I have a doubt that why when I change the end of time to 4, the absolute value of U(f) would be the half when I set the time as 2?

Thank you very much.

Related Engineering and Comp Sci Homework Help News on Phys.org
That part's tricky and it took me a looong time to figure it out.
What they're pretty much doing in the examples where you see them divide by L is that they're actually multiplying by the sampling rate dt.
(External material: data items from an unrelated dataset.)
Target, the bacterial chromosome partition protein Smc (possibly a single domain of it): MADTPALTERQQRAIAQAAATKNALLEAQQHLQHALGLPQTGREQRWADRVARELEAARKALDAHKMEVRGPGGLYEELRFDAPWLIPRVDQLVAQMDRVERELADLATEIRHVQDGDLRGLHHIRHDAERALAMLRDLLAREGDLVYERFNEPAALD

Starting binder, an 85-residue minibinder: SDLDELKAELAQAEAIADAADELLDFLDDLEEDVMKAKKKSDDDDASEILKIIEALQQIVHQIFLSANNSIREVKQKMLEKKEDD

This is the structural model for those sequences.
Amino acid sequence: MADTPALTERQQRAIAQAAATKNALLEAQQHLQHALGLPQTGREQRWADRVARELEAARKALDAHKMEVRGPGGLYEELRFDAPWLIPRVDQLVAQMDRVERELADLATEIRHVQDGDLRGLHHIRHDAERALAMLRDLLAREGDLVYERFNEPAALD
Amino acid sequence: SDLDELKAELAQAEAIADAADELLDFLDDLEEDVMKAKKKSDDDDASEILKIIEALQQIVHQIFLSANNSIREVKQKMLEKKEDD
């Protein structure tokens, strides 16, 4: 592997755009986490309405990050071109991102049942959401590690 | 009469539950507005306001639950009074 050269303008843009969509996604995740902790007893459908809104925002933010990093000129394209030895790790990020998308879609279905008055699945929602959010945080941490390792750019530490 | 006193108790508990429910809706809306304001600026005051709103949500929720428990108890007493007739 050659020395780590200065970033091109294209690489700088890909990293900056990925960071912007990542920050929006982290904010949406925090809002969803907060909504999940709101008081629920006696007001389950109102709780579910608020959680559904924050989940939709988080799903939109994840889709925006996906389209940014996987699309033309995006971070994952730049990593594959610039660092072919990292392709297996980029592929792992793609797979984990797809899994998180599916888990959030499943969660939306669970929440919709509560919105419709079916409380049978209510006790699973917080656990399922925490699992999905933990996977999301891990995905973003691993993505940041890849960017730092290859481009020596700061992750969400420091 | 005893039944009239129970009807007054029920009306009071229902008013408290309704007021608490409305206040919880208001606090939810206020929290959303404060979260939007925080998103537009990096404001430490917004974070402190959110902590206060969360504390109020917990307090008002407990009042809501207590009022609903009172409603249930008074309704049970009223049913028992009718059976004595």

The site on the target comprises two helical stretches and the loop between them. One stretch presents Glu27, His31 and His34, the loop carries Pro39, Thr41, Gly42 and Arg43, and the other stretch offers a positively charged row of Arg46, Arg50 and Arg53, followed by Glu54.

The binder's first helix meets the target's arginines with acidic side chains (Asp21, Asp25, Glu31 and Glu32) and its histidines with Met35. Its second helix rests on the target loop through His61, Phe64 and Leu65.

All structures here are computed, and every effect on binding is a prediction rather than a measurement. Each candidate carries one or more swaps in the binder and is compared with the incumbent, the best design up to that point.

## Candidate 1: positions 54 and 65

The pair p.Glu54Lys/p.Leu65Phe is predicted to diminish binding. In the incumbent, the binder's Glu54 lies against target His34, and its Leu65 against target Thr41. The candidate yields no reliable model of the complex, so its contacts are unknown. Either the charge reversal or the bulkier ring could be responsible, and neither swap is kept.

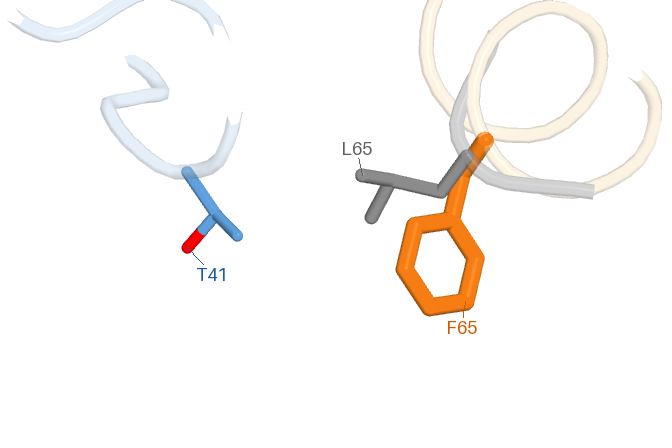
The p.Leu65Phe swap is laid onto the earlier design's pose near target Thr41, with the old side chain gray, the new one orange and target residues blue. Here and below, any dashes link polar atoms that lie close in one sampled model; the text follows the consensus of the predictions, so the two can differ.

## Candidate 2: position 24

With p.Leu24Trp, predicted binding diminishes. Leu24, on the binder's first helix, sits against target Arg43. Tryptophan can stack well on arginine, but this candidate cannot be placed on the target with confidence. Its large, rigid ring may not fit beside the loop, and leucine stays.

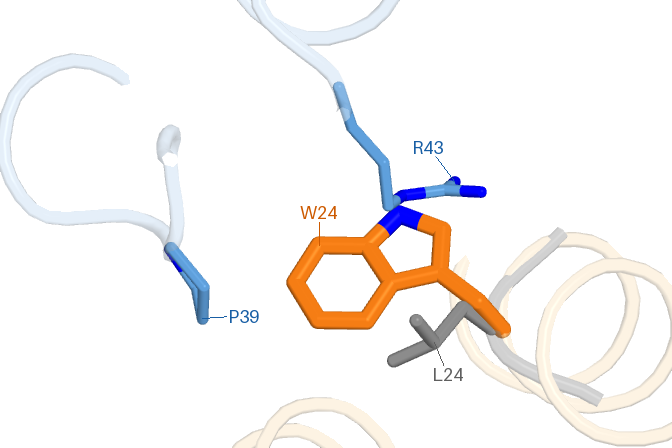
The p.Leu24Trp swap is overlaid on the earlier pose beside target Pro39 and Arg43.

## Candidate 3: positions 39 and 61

It's just that in those examples where they divide by L the time ends at 1s so 1s/length(t) = dt.

Last edited:
Thanks so much.

However, if I using this way for cosine function, then it doesn't work again.
u2=1*cos(20*t);
U2=fftshift(fft(u2))*dt;

This time, when I change the time setting, the value of U2 will change.

It's so strange.

You mean when you change the end time the value given changes from 0.5 to something else?

Sorry I had that problem too and I don't understand why...

I haven't been able to find an answer to this either, but I know they discuss this topic in Digital Signal Processing classes/books.

Hi, thanks again :)

If I change from t(end)=2 to other value then U2(f) will change its amplitude if I use dt instead of length(t).
But it's ok, I will check it with books. Do you know in which book or which section they discuss this topic?

Nope sorry, I haven't taken that class yet.
But I think it should be discussed in the same section as the sampling theorem or maybe the fourier integrals.